WHAT IS EXPECTED ▸ Would you transcribe the records below from the line with "Y27L fell at" to the line with "## F23Y + D36N + F59Q", ends included, exactly and with nothing more, leaving the pictures out?

RECORDED DATA ▸
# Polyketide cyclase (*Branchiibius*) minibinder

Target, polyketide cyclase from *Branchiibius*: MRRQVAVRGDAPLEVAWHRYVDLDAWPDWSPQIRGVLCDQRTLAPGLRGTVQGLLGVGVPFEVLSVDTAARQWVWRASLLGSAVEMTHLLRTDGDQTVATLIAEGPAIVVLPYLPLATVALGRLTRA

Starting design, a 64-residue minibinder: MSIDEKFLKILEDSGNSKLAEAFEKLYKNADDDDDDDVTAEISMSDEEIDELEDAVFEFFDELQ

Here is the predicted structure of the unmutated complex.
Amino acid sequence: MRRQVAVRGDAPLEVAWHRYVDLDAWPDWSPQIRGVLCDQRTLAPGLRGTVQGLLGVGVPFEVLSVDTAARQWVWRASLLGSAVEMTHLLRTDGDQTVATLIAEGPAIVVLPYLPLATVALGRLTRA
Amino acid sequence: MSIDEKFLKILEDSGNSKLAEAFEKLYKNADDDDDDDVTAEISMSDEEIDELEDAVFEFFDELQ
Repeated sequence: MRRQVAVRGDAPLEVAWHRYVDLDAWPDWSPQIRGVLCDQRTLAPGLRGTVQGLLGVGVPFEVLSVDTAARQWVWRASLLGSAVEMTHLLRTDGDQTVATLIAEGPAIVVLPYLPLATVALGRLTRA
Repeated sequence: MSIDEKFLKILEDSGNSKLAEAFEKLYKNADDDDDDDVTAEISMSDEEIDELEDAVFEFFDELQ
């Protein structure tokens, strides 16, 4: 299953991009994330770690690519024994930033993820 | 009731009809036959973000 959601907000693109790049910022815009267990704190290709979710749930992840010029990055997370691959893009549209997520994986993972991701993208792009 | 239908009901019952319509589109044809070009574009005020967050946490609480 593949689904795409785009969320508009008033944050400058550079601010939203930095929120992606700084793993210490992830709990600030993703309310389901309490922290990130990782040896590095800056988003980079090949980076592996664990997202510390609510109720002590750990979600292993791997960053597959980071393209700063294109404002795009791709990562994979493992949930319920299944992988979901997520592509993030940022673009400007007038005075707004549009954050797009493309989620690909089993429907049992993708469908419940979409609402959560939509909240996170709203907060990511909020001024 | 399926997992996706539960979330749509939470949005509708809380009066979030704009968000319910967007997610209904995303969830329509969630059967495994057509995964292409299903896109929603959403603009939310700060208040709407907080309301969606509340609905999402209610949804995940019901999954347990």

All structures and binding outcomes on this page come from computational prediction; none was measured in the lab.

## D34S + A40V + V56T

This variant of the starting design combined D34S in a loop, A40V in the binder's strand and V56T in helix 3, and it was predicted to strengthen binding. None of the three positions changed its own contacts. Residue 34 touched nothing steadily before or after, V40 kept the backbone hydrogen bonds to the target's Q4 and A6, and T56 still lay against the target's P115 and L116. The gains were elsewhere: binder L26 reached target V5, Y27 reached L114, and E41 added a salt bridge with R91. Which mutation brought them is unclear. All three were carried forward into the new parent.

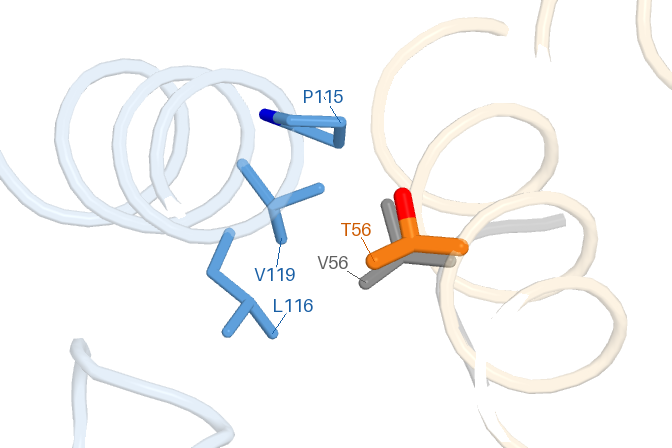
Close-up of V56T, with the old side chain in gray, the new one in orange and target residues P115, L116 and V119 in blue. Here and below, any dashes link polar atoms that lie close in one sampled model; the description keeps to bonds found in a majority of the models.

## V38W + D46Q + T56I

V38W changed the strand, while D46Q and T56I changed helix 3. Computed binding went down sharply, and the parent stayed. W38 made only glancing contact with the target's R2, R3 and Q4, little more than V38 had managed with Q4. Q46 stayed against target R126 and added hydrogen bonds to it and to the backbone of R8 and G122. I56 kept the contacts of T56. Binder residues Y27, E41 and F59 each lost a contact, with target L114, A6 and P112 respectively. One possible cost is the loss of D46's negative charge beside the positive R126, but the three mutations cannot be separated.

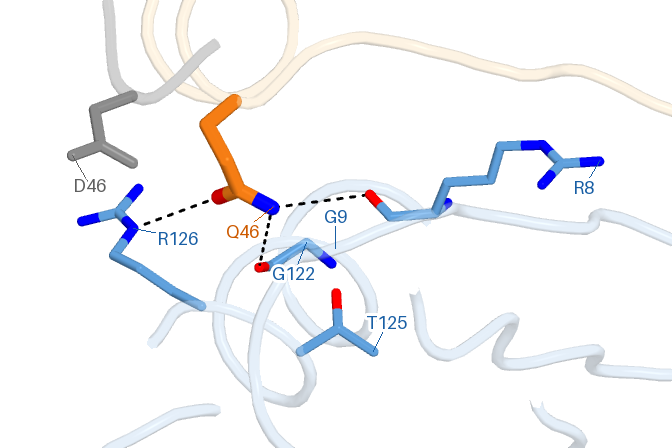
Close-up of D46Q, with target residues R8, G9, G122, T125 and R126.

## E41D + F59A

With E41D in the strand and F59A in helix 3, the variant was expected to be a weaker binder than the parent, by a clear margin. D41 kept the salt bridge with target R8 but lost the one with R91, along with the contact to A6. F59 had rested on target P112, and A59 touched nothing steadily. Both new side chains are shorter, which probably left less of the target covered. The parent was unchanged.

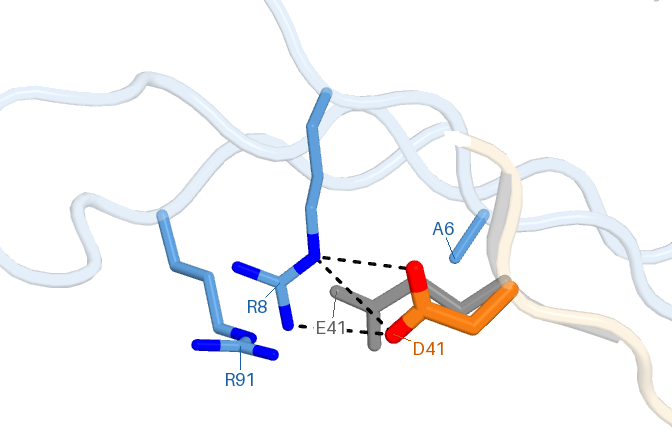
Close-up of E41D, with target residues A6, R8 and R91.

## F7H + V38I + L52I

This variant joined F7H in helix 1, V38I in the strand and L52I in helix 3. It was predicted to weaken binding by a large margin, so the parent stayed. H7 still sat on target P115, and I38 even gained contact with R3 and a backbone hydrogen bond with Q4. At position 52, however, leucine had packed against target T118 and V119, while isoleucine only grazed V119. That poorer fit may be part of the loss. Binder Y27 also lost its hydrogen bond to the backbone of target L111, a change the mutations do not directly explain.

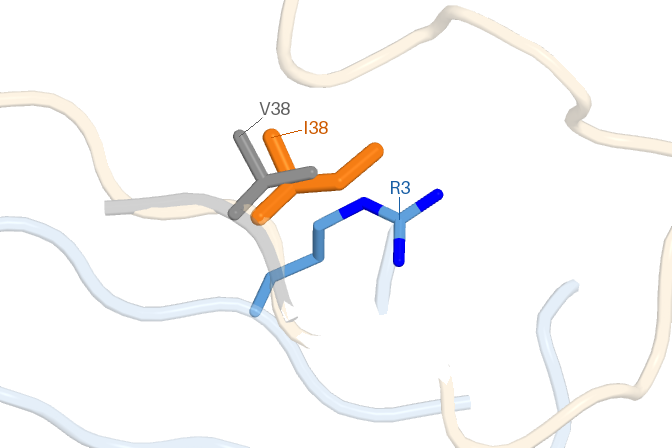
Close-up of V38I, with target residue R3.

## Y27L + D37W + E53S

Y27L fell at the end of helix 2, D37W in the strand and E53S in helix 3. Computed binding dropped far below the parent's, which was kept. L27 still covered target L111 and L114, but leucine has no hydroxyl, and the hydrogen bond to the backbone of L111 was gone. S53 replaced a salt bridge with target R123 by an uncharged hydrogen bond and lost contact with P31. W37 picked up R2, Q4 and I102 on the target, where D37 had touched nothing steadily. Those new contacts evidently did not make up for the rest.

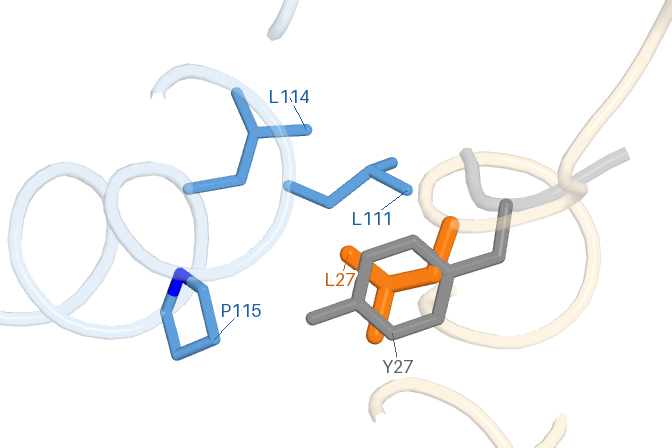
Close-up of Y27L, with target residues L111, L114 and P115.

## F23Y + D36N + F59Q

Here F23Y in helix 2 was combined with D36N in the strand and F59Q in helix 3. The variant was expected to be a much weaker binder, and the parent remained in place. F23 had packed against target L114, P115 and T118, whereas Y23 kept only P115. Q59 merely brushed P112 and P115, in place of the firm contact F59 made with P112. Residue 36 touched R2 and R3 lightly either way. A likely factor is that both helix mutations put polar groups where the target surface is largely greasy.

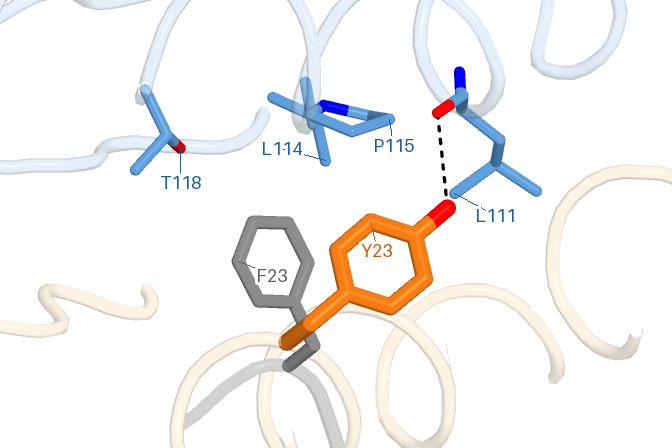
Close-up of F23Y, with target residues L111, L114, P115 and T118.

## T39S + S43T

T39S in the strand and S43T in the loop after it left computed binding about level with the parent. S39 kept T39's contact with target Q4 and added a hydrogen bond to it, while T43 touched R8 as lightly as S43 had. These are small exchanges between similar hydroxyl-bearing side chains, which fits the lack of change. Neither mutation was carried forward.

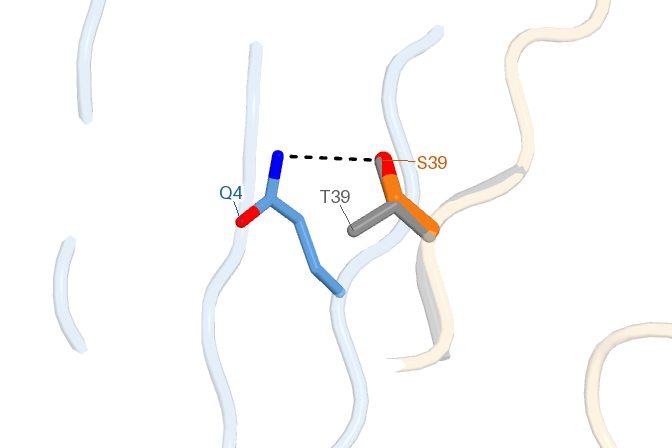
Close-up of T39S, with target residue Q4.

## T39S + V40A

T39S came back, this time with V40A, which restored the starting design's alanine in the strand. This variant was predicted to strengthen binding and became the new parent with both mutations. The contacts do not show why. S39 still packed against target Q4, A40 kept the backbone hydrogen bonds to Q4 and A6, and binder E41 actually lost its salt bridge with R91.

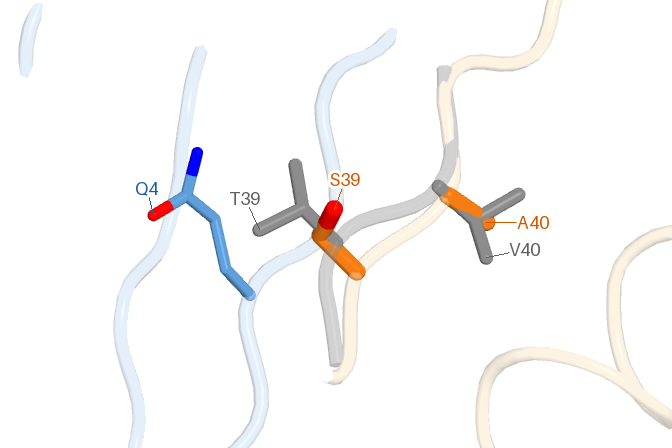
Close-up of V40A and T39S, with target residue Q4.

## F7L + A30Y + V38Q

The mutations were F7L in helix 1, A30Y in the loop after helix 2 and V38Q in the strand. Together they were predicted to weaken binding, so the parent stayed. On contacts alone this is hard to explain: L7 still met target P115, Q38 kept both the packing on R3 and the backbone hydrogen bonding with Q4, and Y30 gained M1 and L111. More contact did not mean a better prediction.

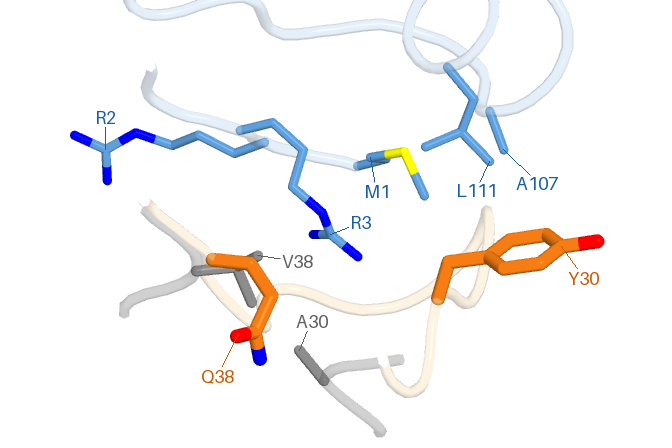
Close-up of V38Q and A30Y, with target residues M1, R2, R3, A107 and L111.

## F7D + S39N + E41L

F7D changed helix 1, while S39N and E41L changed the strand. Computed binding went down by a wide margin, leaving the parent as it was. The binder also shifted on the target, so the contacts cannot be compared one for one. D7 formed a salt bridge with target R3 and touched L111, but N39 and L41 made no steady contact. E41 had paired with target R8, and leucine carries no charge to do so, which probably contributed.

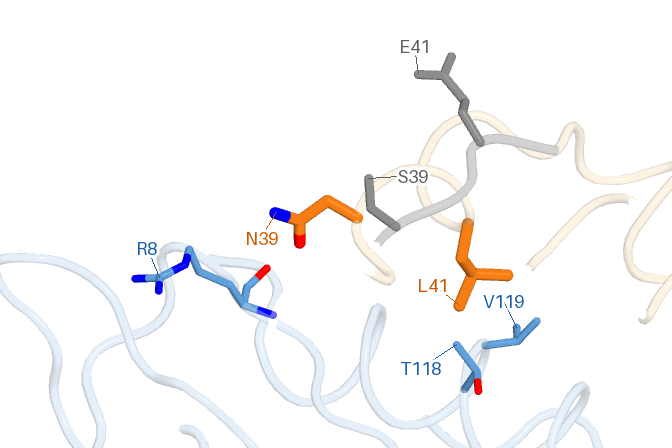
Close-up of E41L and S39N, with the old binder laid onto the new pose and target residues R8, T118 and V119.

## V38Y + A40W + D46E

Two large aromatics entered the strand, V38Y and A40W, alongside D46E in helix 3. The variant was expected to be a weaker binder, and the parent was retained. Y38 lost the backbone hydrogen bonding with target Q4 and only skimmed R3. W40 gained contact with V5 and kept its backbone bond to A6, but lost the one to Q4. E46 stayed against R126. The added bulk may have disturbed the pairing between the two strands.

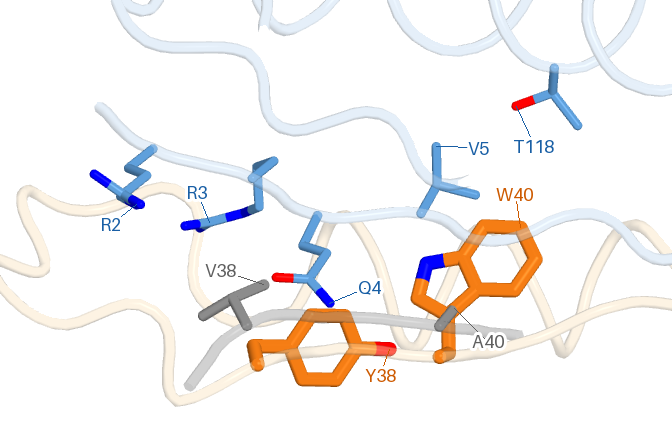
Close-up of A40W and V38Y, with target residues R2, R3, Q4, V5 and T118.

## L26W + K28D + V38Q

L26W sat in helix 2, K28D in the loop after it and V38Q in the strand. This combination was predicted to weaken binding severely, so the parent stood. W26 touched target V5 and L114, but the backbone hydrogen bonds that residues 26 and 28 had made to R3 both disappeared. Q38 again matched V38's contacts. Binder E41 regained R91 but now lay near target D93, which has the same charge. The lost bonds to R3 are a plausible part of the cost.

EXERCISE OUTPUT ▸
Y27L fell at the end of helix 2, D37W in the strand and E53S in helix 3. Computed binding dropped far below the parent's, which was kept. L27 still covered target L111 and L114, but leucine has no hydroxyl, and the hydrogen bond to the backbone of L111 was gone. S53 replaced a salt bridge with target R123 by an uncharged hydrogen bond and lost contact with P31. W37 picked up R2, Q4 and I102 on the target, where D37 had touched nothing steadily. Those new contacts evidently did not make up for the rest.

Close-up of Y27L, with target residues L111, L114 and P115.

## F23Y + D36N + F59Q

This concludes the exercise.